• **What is needed**
Copy out, unchanged, every line from the start of the records to the line that contains "Computed backbone of", and stop there.

• **Data for analysis**
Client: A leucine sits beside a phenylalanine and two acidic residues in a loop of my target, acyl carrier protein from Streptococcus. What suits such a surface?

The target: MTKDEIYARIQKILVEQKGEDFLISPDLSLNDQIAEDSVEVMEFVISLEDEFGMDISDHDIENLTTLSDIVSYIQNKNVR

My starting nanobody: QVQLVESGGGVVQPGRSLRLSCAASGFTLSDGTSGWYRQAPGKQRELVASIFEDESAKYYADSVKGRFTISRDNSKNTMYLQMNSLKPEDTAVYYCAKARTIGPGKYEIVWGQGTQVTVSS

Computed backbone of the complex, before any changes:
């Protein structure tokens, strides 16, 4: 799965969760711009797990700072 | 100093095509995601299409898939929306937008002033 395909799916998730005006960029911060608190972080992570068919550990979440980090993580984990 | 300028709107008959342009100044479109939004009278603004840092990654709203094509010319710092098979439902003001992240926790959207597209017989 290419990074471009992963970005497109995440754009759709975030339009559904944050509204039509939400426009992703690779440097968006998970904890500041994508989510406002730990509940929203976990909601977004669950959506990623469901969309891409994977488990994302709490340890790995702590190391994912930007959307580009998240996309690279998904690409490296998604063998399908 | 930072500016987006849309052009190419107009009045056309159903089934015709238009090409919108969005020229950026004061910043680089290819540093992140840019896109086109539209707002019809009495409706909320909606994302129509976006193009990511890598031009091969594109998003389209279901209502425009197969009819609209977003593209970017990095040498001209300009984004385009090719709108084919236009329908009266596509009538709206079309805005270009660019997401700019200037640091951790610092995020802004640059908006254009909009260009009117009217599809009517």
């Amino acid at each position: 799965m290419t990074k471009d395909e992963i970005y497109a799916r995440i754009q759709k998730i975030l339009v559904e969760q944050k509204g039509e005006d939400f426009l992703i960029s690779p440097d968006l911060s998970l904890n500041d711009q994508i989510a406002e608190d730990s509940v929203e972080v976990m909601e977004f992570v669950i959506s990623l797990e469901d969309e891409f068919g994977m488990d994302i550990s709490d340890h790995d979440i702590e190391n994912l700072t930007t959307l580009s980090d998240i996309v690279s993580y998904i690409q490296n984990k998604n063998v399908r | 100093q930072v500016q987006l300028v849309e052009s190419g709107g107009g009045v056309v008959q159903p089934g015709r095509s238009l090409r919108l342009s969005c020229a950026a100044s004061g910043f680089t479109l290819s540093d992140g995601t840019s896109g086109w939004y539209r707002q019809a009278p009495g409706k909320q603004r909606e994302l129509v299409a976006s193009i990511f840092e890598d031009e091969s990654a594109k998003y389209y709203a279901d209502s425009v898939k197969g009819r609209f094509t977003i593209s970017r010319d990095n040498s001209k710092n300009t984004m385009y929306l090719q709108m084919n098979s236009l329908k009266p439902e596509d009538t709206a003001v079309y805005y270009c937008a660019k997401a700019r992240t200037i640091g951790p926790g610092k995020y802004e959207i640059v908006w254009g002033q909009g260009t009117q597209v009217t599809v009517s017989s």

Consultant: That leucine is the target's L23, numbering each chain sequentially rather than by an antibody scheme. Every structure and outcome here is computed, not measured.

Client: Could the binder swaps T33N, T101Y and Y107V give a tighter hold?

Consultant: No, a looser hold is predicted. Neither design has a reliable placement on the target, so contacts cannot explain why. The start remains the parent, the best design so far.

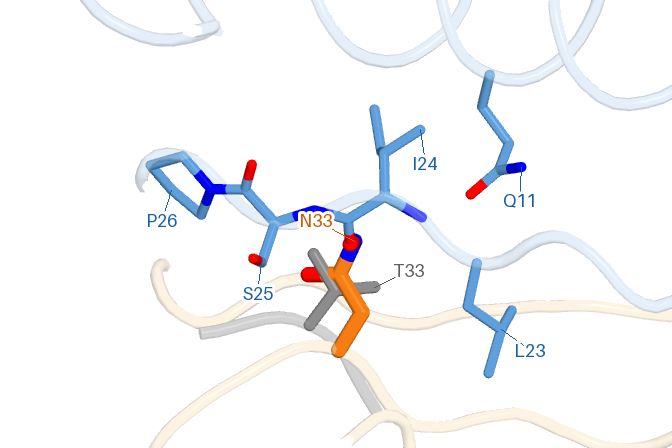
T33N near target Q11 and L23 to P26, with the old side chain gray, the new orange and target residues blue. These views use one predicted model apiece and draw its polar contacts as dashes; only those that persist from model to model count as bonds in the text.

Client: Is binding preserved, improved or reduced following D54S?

• **Task answer**
Client: A leucine sits beside a phenylalanine and two acidic residues in a loop of my target, acyl carrier protein from Streptococcus. What suits such a surface?

The target: MTKDEIYARIQKILVEQKGEDFLISPDLSLNDQIAEDSVEVMEFVISLEDEFGMDISDHDIENLTTLSDIVSYIQNKNVR

My starting nanobody: QVQLVESGGGVVQPGRSLRLSCAASGFTLSDGTSGWYRQAPGKQRELVASIFEDESAKYYADSVKGRFTISRDNSKNTMYLQMNSLKPEDTAVYYCAKARTIGPGKYEIVWGQGTQVTVSS

Computed backbone of the complex, before any changes:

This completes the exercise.